這一時期卡地亞還廣泛汲取世界多元文化的精髓,用創新的設計使異域的文化印記得到了永恒的新生。古埃及的神明與植物圖案、波斯中世紀的細密畫以及印度傳統的寶石雕琢工藝,都賦予了卡地亞延綿不絕的靈感源泉。一件件洋溢著異域色彩的珍品,表達著卡地亞對世界文化的獨特詮釋。
自然主義思潮的涌現與卡地亞動植物系列
20世紀30年代末,第二次世界大戰爆發。激烈而殘酷的戰爭震撼了整個社會,給人們帶來流離失所和喪失至親的悲痛。人們無力改變生靈涂炭的現實,只能尋求精神世界的慰藉。一股自然主義思潮應運而生將大自然視為逃離人類自相殘殺的終極避難所,動物和植物的世界超然一切,顯現于藝術領域的方方面面。
時值富有傳奇色彩的貞·杜桑(JeanneToussaint)女士擔任卡地亞高級珠寶部門總監,她擁有非凡的品味、豐富的想象力和智慧,對社會風潮有著敏銳的觸覺。在她的細致關注下,卡地亞所有的設計都呈現出
種親近自然的全新感覺,與Art Deco裝飾風格相去甚遠。動物和植物成為了卡地亞奇妙幻想世界的重要部分。
卡地亞的動物圖譜在二戰期間大放異彩。在法國被德軍占領的黑暗環境下,卡地亞仍不失勇氣,在和平街的櫥窗內展示出了一枚名為“籠中鳥”的小胸針,以藍色、白色和紅色制成,象征被剝奪了自由的法國人民。1944年,在巴黎解放之后,卡地亞又創作了一枚新的胸針,這一次鳥的翅膀完全舒展開來,在敞開的鳥籠內快樂地歌唱,表達法國人民對自由和獨立的贊頌。

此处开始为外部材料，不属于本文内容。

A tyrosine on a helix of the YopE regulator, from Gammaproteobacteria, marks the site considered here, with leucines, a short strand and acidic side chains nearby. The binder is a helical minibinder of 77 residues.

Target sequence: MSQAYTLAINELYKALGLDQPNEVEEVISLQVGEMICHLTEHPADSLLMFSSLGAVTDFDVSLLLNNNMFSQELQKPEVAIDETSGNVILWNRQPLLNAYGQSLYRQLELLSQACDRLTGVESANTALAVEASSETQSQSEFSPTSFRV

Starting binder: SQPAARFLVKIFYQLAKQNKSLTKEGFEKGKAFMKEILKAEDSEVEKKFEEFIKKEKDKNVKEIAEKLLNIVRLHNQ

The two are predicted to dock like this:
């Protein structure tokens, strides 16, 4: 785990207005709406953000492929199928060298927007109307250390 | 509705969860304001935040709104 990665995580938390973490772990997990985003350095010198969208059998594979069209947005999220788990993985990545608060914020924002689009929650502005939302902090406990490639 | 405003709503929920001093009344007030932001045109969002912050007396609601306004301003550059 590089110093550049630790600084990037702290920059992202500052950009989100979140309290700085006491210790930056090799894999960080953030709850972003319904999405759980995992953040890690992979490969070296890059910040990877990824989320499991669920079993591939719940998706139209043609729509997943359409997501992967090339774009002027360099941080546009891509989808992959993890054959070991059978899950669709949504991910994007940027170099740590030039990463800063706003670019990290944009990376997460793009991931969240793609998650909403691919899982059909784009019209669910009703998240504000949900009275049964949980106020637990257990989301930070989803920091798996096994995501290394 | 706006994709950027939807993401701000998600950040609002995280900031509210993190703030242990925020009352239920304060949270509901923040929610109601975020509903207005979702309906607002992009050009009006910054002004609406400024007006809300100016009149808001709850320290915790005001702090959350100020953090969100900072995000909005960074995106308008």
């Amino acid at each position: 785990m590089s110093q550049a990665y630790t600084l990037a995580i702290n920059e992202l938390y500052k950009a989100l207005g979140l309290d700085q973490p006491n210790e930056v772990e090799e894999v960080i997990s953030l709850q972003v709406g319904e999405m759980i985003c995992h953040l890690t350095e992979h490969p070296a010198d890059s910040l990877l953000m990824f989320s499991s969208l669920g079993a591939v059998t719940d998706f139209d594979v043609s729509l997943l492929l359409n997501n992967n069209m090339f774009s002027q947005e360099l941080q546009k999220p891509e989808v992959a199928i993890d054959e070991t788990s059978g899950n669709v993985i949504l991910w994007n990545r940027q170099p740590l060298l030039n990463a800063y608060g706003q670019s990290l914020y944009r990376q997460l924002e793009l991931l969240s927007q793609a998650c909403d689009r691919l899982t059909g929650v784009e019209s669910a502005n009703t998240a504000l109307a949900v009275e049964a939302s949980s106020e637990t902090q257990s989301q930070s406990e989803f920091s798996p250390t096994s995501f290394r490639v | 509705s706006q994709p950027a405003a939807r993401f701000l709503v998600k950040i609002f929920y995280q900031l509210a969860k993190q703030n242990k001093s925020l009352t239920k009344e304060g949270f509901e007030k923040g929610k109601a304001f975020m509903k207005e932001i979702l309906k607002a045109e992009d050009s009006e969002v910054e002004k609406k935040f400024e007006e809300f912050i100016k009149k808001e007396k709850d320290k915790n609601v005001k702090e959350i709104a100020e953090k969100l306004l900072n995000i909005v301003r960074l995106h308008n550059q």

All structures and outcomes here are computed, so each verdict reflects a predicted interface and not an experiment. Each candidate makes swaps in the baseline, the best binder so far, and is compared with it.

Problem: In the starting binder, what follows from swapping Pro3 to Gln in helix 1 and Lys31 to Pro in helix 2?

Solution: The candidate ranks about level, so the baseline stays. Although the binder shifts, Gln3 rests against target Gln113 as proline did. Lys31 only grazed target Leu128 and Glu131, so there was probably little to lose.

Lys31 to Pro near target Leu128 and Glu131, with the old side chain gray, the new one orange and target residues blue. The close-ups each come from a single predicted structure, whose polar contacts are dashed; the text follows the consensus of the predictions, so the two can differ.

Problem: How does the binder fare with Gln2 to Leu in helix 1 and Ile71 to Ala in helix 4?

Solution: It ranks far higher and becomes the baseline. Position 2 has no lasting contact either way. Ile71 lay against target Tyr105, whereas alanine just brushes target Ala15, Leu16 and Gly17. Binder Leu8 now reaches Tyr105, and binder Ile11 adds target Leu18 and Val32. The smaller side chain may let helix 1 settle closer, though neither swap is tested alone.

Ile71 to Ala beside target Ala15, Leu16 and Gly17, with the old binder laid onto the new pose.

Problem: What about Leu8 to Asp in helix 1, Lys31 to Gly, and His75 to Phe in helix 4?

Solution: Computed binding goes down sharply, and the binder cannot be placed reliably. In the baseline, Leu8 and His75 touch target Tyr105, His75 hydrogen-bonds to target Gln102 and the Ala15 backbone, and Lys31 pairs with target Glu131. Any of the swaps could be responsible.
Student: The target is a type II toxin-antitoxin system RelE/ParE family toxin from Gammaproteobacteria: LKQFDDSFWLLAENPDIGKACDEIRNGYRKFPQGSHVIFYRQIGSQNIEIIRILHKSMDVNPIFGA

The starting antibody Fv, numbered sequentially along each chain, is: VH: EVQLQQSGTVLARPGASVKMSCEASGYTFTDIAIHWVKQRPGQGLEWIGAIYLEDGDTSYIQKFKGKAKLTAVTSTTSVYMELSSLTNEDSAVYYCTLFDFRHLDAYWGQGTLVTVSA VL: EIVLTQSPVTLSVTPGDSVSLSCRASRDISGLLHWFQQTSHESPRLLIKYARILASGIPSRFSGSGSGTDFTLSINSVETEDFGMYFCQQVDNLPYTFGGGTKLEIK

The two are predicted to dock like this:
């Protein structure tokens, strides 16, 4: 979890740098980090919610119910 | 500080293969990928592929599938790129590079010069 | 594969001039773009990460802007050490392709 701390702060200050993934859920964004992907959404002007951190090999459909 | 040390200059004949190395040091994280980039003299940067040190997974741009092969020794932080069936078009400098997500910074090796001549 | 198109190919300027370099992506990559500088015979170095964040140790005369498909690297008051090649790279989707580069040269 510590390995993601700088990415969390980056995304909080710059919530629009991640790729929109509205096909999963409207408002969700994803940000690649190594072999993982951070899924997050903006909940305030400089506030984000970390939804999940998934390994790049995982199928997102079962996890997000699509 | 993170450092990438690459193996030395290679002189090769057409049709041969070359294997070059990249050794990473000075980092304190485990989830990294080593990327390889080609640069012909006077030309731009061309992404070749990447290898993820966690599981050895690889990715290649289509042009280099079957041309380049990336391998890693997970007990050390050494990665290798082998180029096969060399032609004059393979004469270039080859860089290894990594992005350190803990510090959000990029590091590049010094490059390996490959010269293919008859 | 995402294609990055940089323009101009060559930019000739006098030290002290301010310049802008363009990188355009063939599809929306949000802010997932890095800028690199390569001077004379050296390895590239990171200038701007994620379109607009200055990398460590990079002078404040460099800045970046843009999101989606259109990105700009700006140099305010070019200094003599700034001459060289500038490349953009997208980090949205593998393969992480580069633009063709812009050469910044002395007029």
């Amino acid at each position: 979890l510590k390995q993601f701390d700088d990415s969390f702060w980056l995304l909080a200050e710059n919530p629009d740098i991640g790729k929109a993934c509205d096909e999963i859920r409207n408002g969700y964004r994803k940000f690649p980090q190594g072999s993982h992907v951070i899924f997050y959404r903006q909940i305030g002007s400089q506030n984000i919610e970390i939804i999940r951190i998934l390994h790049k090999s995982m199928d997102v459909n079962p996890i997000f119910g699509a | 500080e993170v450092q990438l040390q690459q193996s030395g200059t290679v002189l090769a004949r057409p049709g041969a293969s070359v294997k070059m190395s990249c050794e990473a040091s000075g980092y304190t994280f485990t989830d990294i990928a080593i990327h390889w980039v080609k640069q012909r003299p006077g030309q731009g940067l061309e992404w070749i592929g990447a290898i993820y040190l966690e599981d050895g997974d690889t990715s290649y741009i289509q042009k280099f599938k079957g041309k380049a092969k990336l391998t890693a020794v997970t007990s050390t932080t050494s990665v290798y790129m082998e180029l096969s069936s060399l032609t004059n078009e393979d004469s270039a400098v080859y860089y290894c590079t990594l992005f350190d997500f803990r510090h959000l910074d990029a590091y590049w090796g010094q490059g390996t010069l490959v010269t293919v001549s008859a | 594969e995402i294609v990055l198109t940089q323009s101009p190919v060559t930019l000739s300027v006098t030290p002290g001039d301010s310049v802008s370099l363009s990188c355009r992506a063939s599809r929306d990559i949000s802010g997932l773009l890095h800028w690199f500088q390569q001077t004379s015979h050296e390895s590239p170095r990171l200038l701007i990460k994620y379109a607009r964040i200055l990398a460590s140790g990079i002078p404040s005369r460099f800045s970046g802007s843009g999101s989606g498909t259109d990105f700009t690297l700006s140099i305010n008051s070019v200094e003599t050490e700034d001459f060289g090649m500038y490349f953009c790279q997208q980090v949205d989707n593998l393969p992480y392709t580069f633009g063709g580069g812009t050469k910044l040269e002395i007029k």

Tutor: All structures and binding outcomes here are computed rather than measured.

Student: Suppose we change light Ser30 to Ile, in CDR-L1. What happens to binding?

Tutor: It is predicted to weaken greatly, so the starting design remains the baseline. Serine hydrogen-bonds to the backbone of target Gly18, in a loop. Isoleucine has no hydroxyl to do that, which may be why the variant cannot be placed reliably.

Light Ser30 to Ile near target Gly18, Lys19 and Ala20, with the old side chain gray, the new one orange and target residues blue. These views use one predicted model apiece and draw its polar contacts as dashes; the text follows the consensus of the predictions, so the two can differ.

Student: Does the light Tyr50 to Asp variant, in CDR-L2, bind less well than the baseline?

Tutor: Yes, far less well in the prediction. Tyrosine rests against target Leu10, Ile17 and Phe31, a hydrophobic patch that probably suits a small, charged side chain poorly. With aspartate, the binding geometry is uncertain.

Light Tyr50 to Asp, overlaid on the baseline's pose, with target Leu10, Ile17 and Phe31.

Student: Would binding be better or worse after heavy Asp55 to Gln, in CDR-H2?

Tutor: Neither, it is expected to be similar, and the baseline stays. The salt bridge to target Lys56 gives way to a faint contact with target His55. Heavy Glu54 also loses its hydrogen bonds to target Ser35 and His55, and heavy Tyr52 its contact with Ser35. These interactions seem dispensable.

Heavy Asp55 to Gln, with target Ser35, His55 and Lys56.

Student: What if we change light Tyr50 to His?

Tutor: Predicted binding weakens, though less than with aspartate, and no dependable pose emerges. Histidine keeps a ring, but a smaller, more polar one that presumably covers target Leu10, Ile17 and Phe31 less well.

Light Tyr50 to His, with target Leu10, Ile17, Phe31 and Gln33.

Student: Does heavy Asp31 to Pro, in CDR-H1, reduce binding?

在二戰結束后的歲月中,卡地亞的動物王國更進一步壯大。戰爭后的女性向往著更廣闊的自由,立志尋求表現女性氣質的全新形式。這些女性呈現出了種野性生物的氣息,卡地亞用獵豹的魅惑與鱷魚的不羈完美地詮釋了這一切。在獨創的仿生式鉸接鑲嵌手法下,卡地亞為這些立體動物造型賦予了無可比擬的活力與動感。
在植物方面,卡地亞設計了大量精致的鑲鉆花卉,其中兩枚成為了英國女王伊麗莎白及其妹妹瑪格麗特公主殿下的最愛。1953年,女王將一顆重23.6克拉的威廉姆森粉鉆鑲嵌在一枚卡地亞倫敦工作室創作的花束胸針中,并佩戴這枚胸針出席了包括長子查爾斯王儲婚禮在內的眾多人生重要時刻。女王的妹妹瑪格麗特公主則非常珍愛另一款由卡地亞倫敦工作室創作的白色鑲鉆玫瑰胸針。

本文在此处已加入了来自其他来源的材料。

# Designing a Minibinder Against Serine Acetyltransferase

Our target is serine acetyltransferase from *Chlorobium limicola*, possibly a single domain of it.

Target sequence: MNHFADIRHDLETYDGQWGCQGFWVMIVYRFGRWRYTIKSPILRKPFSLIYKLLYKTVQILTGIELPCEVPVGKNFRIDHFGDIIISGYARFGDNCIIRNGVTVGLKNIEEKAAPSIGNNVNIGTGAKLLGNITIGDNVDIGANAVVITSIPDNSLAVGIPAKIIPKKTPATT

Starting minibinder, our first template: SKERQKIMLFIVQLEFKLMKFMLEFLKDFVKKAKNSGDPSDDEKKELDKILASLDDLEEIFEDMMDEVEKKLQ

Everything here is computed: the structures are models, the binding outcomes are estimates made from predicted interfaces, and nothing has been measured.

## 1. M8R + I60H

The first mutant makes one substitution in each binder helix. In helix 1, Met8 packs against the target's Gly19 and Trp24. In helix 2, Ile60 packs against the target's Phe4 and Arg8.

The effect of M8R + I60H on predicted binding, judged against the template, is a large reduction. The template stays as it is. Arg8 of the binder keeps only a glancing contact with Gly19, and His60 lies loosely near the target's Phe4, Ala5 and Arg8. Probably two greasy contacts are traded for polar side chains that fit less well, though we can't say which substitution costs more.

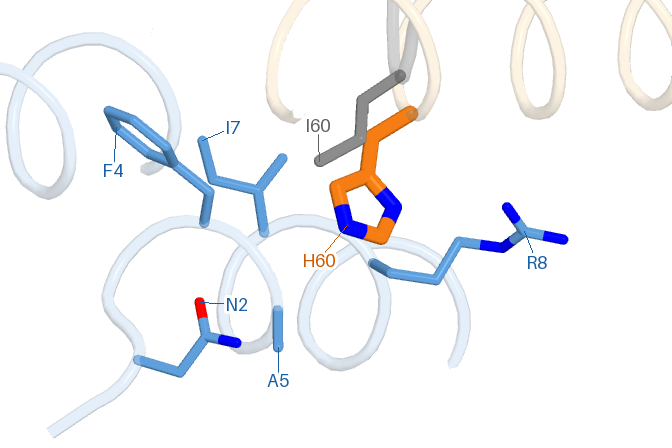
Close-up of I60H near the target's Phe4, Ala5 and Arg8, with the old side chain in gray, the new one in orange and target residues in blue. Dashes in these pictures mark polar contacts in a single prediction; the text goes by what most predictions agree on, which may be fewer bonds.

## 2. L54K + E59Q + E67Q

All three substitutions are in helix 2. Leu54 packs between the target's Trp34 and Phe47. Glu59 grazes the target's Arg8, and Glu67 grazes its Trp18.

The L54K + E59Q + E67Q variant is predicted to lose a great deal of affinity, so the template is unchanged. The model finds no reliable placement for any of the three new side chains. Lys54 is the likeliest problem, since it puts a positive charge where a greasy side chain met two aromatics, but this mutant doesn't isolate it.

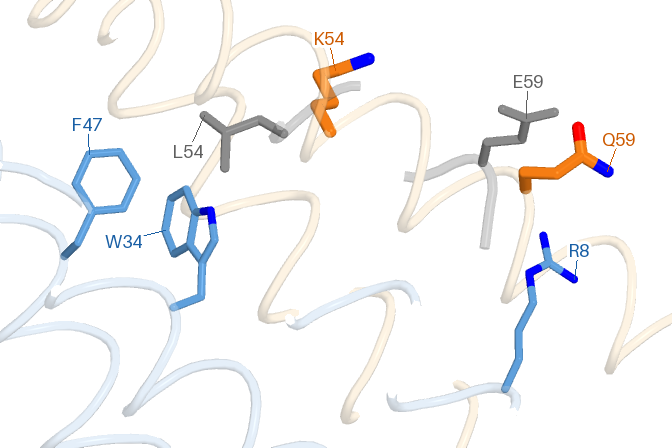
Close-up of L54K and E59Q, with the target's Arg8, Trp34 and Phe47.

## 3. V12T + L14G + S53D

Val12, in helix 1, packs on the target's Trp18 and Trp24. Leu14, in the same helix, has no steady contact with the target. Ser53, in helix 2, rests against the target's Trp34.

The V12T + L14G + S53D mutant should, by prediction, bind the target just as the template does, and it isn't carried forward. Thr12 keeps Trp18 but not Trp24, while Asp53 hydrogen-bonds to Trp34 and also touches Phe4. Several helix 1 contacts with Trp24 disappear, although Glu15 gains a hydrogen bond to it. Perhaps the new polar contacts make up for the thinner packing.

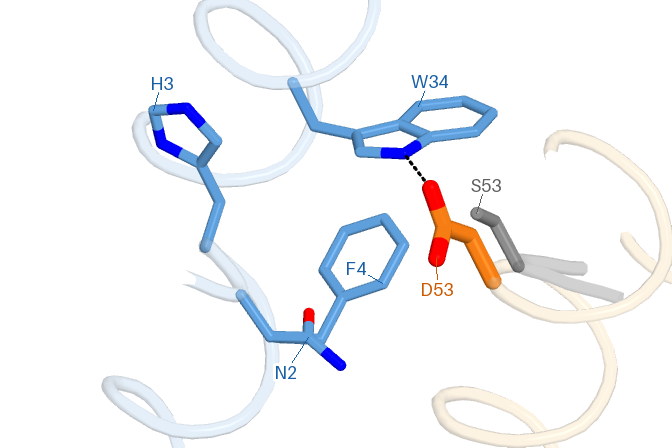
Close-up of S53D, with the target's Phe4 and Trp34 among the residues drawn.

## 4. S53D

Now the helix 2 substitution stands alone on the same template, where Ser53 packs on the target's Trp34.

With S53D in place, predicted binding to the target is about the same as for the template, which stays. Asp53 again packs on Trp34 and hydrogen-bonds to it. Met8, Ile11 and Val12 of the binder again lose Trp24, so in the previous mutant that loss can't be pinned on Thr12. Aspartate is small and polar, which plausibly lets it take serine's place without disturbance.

卡地亞在藝術之路的不斷求索中,延續了其創始者的開拓精神。“卡地亞珍寶藝術展”的款款珍品是來自卡地亞藝術典藏系列逾千件作品中精選而生,它們仍光彩耀目,生動再現了時代藝術風格的非凡變遷,同時也見證東方與西方、歷史與文化變遷。它們必將帶給人們一場無與倫比的藝術享受。